Here are the options being discussed:
- Buy common shares. So far the government has been injecting capital by purchasing preferred shares that are far closer to debt than equity. The hope is that by having the government buy common shares, the government would increase the tangible common equity at the banks. That move might restore investor confidence in the long run. The first problem with this options is how to buy enough common equity to restore the financial health of banks without actually nationalizing the banks. The second problem is that current shareholders would be massively dilluted, which could make investors even more wary of putting money into banks and make private capital even harder to raise.
- Buy convertible bonds. We’ll just quote from the Journal: “Another way being considered for the government to inject money into banks is the purchase of convertible bonds — in which the government would be paid interest now but have the option to get common equity later. That would give banks a chance to pay back the bonds as they recover, and avoid government control. Some critics of this approach say it would do little to solve the banks’ current shortage of common equity.”
- Bad bank. The most powerful financial regulator in the world, Sheila Bair, is pushing hard for a government owned bad bank to purchase troubled assets from the banks. The main problem with this idea is one of pricing. If the price is too high, the government risks giving banks a windfall and rewarding irresponsible risky investments. If it is too low, banks either won’t participate or fall into insolvency.

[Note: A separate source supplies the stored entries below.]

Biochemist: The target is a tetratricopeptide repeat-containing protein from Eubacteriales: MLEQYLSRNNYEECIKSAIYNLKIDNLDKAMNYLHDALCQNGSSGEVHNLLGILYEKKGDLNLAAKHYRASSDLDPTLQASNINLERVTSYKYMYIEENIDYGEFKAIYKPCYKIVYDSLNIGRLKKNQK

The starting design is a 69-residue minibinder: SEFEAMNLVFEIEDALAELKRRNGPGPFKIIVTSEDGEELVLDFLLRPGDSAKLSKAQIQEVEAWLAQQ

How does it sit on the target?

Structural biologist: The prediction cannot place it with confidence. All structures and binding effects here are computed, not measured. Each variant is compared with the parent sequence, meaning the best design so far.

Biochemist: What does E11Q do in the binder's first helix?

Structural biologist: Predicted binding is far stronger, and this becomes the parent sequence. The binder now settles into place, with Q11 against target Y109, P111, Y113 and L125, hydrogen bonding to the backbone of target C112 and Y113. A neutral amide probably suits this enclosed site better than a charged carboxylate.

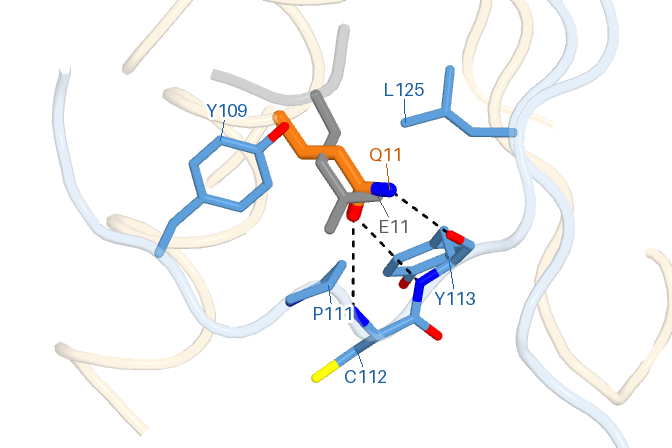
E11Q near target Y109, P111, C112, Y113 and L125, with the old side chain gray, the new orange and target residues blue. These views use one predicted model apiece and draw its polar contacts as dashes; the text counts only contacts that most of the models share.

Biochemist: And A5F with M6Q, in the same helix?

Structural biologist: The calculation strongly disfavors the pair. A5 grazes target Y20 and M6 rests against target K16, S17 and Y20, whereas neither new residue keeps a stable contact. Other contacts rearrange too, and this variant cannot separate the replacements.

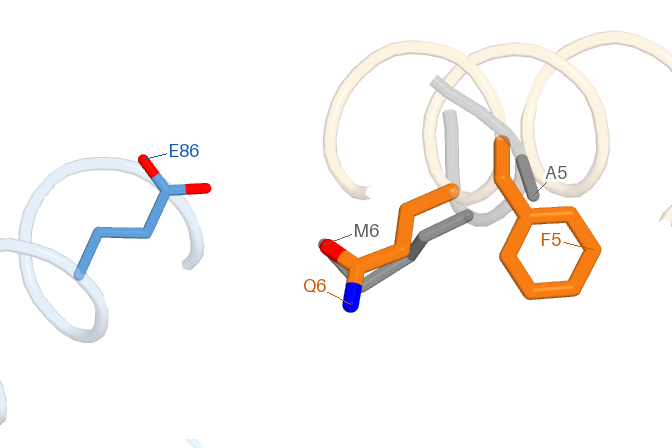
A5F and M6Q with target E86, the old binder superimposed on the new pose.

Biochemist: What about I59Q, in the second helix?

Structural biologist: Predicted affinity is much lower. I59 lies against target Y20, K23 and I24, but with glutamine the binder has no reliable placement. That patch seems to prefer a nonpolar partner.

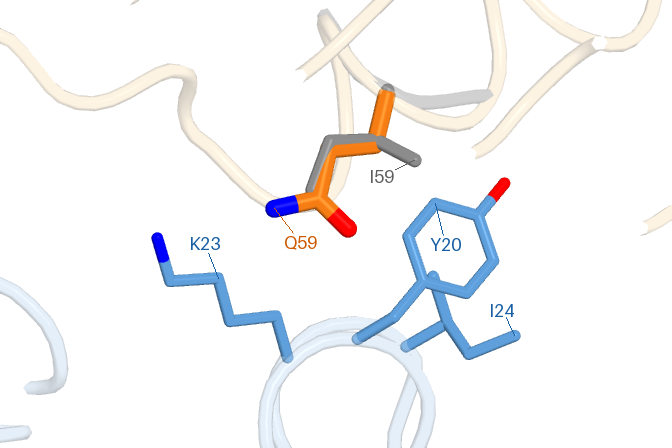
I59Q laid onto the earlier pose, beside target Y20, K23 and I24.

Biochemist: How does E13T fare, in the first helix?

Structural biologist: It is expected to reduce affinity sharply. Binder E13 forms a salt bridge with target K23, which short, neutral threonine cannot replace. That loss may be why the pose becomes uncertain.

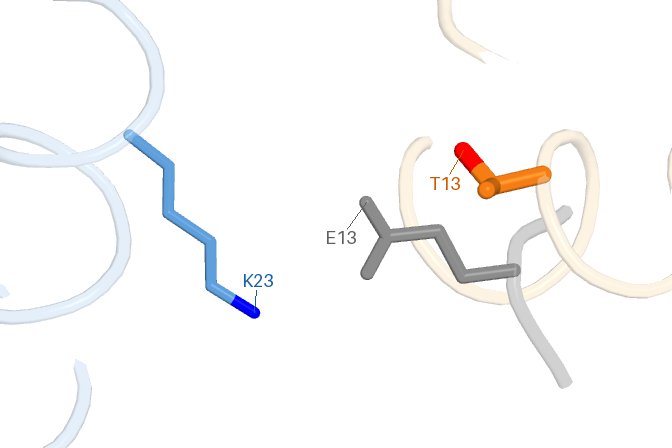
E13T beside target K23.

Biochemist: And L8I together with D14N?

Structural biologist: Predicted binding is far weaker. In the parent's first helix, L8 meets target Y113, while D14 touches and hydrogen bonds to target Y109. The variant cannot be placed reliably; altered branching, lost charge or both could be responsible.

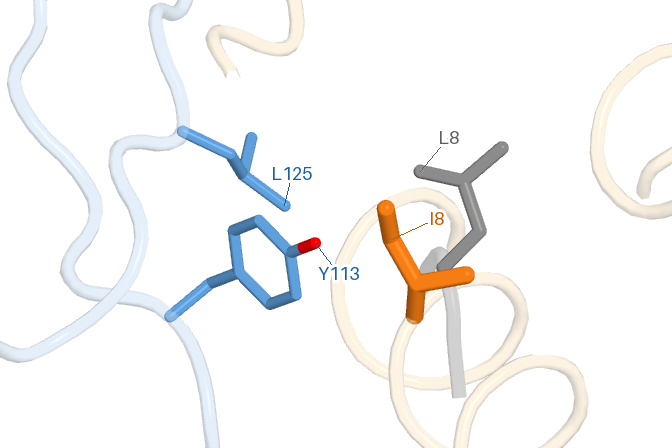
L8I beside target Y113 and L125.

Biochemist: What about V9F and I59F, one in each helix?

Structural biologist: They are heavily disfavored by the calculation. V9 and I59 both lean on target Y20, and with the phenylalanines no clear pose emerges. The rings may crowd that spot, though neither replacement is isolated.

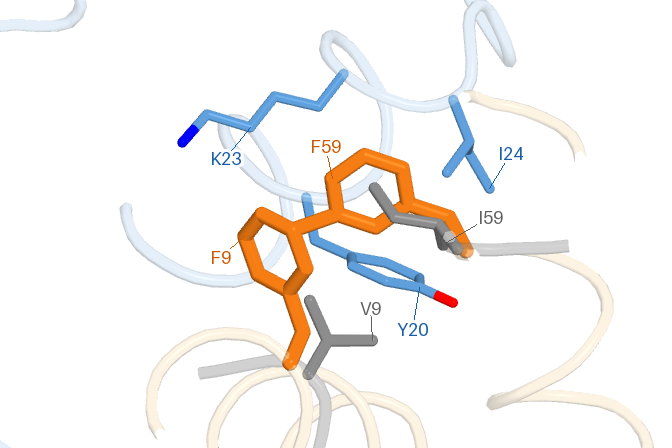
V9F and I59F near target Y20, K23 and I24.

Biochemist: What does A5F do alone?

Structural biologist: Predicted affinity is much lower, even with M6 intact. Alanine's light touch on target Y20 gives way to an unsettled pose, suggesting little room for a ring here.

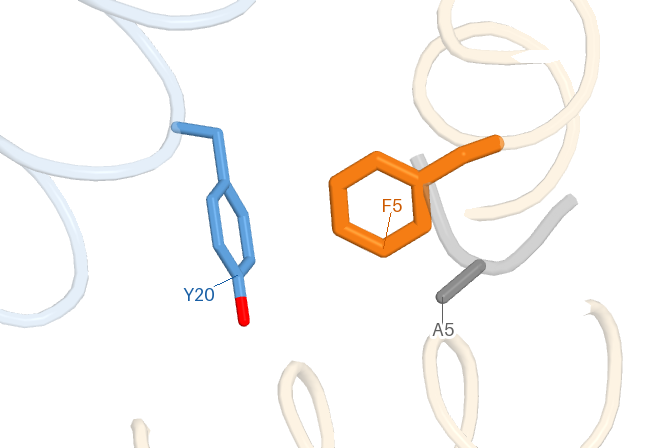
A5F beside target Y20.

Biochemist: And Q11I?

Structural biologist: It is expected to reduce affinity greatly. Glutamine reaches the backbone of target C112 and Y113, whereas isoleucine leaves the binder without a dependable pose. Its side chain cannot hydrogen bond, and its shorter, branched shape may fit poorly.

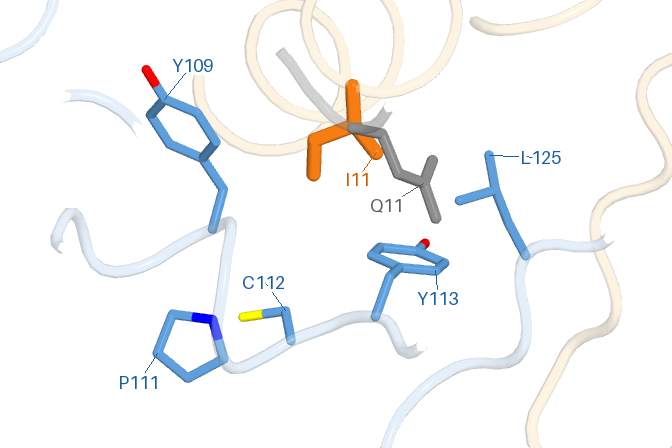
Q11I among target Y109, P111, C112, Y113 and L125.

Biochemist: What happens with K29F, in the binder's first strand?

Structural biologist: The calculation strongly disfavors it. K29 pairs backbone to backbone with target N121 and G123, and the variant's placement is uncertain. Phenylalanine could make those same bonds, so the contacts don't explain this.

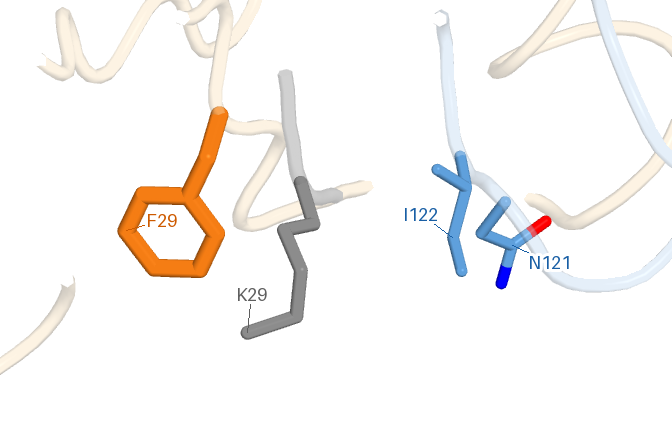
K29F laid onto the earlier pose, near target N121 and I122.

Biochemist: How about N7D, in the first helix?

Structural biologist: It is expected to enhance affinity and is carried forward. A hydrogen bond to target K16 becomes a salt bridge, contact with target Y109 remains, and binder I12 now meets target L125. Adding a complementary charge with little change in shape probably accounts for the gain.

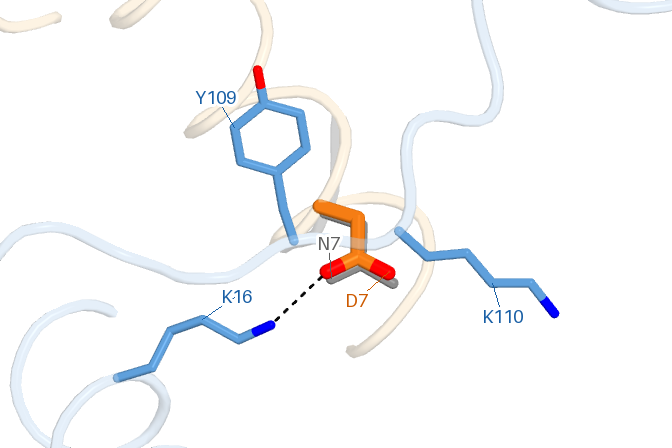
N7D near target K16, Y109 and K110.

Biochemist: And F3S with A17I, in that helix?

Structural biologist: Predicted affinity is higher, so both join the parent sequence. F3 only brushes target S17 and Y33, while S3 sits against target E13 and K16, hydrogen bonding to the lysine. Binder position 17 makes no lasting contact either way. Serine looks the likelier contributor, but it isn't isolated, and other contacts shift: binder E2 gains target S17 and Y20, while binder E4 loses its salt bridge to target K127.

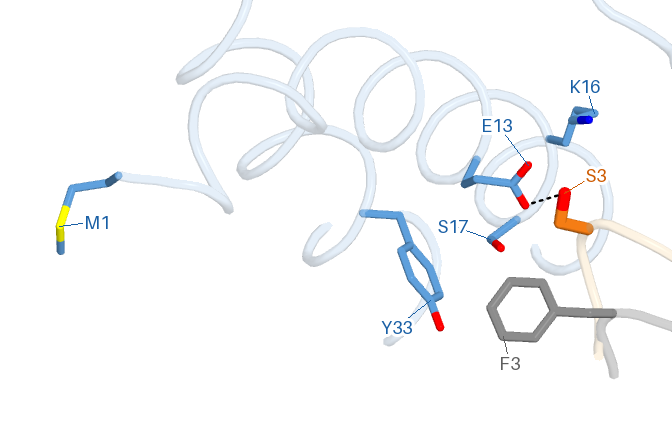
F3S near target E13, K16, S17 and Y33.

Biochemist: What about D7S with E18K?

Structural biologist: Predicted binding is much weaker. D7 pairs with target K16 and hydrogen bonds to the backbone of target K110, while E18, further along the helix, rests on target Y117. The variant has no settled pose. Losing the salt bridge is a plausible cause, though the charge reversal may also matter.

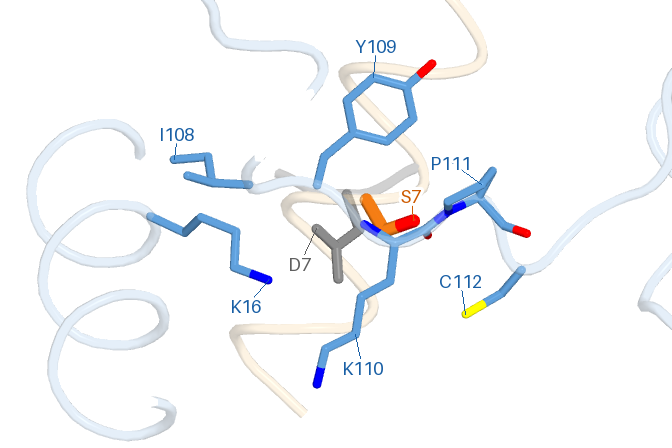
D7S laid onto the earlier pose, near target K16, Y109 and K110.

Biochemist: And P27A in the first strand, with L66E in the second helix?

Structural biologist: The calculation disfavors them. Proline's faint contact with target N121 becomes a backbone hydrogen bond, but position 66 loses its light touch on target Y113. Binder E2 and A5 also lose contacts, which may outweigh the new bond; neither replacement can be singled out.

- Insurance. The government could also insure distressed assets, limiting the losses at banks. This also creates a pricing problem. Since no one knows what the assets are worth, its impossible to price the insurance. The government could, of course, just insure the assets without charging anything, which creates a huge windfall for banks. Sadly, whenever this idea is discussed it is coupled with nonsensical happy talk about how we may never have to pay out on the insurance because the assets may actually be worth more than we think. In the Journal today, Columbia finance professor Charles Calomiris says exactly that: “You have to eliminate prospective stockholders’ concern that there’s a bottomless hole at the banks. Getting them off the books solves that problem, but insuring against the downside would have a huge positive effect and might end up costing nothing.”